5. Related Persons of the Filer Funds are Principal Dealers in the Canadian debt securities market, both primary and secondary.
6. Section 4.3 of NI 81-102 which provides certain relief from Section 4.2(1) does not provide an exemption from Section 4.2(1) for transactions in debt securities issued or fully and unconditionally guaranteed by the federal or a provincial government (Government Debt Securities) or debt securities of an issuer other than the federal or a provincial government (Non-Government Debt Securities) that are either not the subject of public quotations or not inter-fund trades that comply with Section 6.1(2) of NI 81-107.
7. The Filer has made the Application for the Requested Section 4.2 Relief so that a Filer Fund may continue to purchase from or sell to a Related Person that is a Principal Dealer, Non-Government Debt Securities or Government Debt Securities in the secondary market.
8. The purchase of debt securities from a Related Person in the secondary market is subject to Section 4.2 of NI 81-102.
9. The Filer considers that the Filer Funds should have access to the Government Debt Securities and Non-Government Debt Securities for the following reasons,
(a) there is a limited supply of Non-Government Debt Securities and Government Debt Securities available to the Filer Funds; and
(b) frequently the only source of Non-Government Debt Securities and Government Debt Securities for a Filer Fund is a Related Person of the Filer Fund.

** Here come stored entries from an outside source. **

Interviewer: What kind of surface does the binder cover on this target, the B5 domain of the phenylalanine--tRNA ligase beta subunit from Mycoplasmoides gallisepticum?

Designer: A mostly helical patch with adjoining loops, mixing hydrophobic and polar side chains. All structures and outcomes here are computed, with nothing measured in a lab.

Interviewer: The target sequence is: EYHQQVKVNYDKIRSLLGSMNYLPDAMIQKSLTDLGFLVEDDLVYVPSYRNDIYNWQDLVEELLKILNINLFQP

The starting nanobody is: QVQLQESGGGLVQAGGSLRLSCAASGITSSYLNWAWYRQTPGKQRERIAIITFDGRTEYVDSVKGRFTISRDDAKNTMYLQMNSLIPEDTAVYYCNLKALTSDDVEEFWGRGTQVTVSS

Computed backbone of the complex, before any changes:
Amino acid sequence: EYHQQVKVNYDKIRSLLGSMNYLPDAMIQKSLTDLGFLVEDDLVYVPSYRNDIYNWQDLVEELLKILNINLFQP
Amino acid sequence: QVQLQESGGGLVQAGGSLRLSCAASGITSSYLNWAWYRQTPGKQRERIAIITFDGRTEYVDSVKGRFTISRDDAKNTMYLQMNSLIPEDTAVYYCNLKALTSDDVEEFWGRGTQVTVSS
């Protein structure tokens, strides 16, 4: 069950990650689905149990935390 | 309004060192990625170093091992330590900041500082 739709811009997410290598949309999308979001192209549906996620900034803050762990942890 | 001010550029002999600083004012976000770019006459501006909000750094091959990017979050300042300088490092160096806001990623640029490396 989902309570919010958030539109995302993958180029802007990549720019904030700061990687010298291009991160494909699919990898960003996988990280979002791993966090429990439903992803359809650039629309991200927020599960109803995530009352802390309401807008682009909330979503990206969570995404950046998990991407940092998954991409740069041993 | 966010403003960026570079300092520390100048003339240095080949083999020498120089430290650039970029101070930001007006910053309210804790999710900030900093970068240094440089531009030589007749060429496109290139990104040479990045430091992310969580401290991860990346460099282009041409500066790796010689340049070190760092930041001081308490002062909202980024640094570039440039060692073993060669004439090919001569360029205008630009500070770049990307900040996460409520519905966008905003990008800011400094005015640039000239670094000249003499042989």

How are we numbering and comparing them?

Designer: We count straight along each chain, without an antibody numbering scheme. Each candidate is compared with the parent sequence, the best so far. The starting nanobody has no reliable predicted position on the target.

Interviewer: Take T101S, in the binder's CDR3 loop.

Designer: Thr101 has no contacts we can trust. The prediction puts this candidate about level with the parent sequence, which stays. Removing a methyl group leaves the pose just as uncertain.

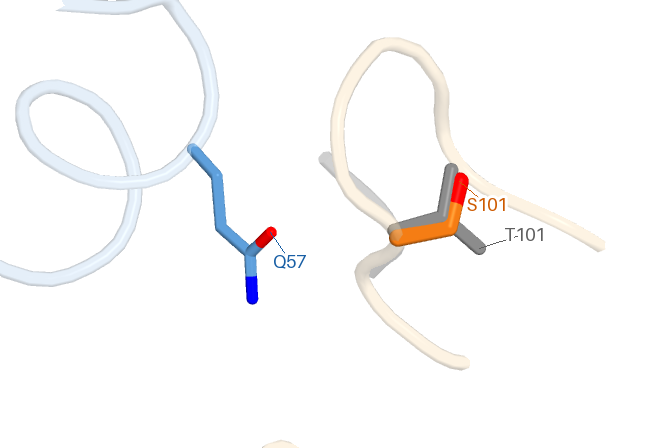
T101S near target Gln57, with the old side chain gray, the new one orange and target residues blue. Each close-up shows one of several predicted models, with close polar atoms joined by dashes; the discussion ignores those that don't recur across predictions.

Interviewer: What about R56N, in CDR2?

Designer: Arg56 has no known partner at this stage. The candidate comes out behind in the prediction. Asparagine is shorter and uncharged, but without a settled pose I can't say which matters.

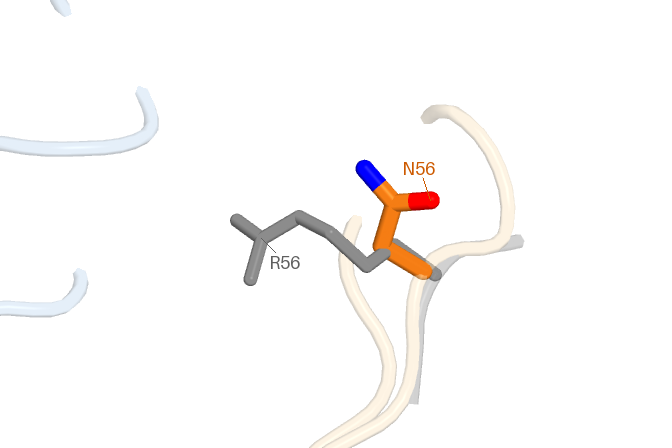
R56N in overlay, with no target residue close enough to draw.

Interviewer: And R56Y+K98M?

10. The Filer Funds require the Requested Section 4.2 Relief in order to continue to pursue their investment objectives and strategies effectively.
11. The Filer is, to the best of its knowledge, not in default of the securities legislation of the Jurisdiction or any of the Non-principal Jurisdictions.
Decision
The principal regulator is satisfied that the decision meets the test set out in the Legislation for the principal regulator with the jurisdiction to make the decision.
The decision of the principal regulator is that the Requested Section 4.2 Relief is granted subject to the following conditions:
(a) the purchase or sale is consistent with, or is necessary to meet, the investment objective of the Filer Fund;
(b) the IRC has approved the transaction in accordance with Section 5.2(2) of NI 81-107;
(c) the Filer, as manager of the Filer Fund, complies with section 5.1 of NI 81-107 and the manager and the IRC of the Filer Fund comply with section 5.4 of NI 81-107 for any standing instructions the IRC provides in connection with the transactions;
(d) the bid and ask price of the security are readily available, as provided in Commentary 7 of section 6.1 of NI 81-107;
(e) a purchase is not executed at a price which is higher than the available ask price and a sale is not executed at a price which is lower than the available bid price;
(f) the purchase or sale is subject to "market integrity requirements" as defined in NI 81-107; and
(g) the Filer Fund keeps the written records required by Section 6.1(2)(g) of NI 81-107.
This decision is effective November 1, 2009.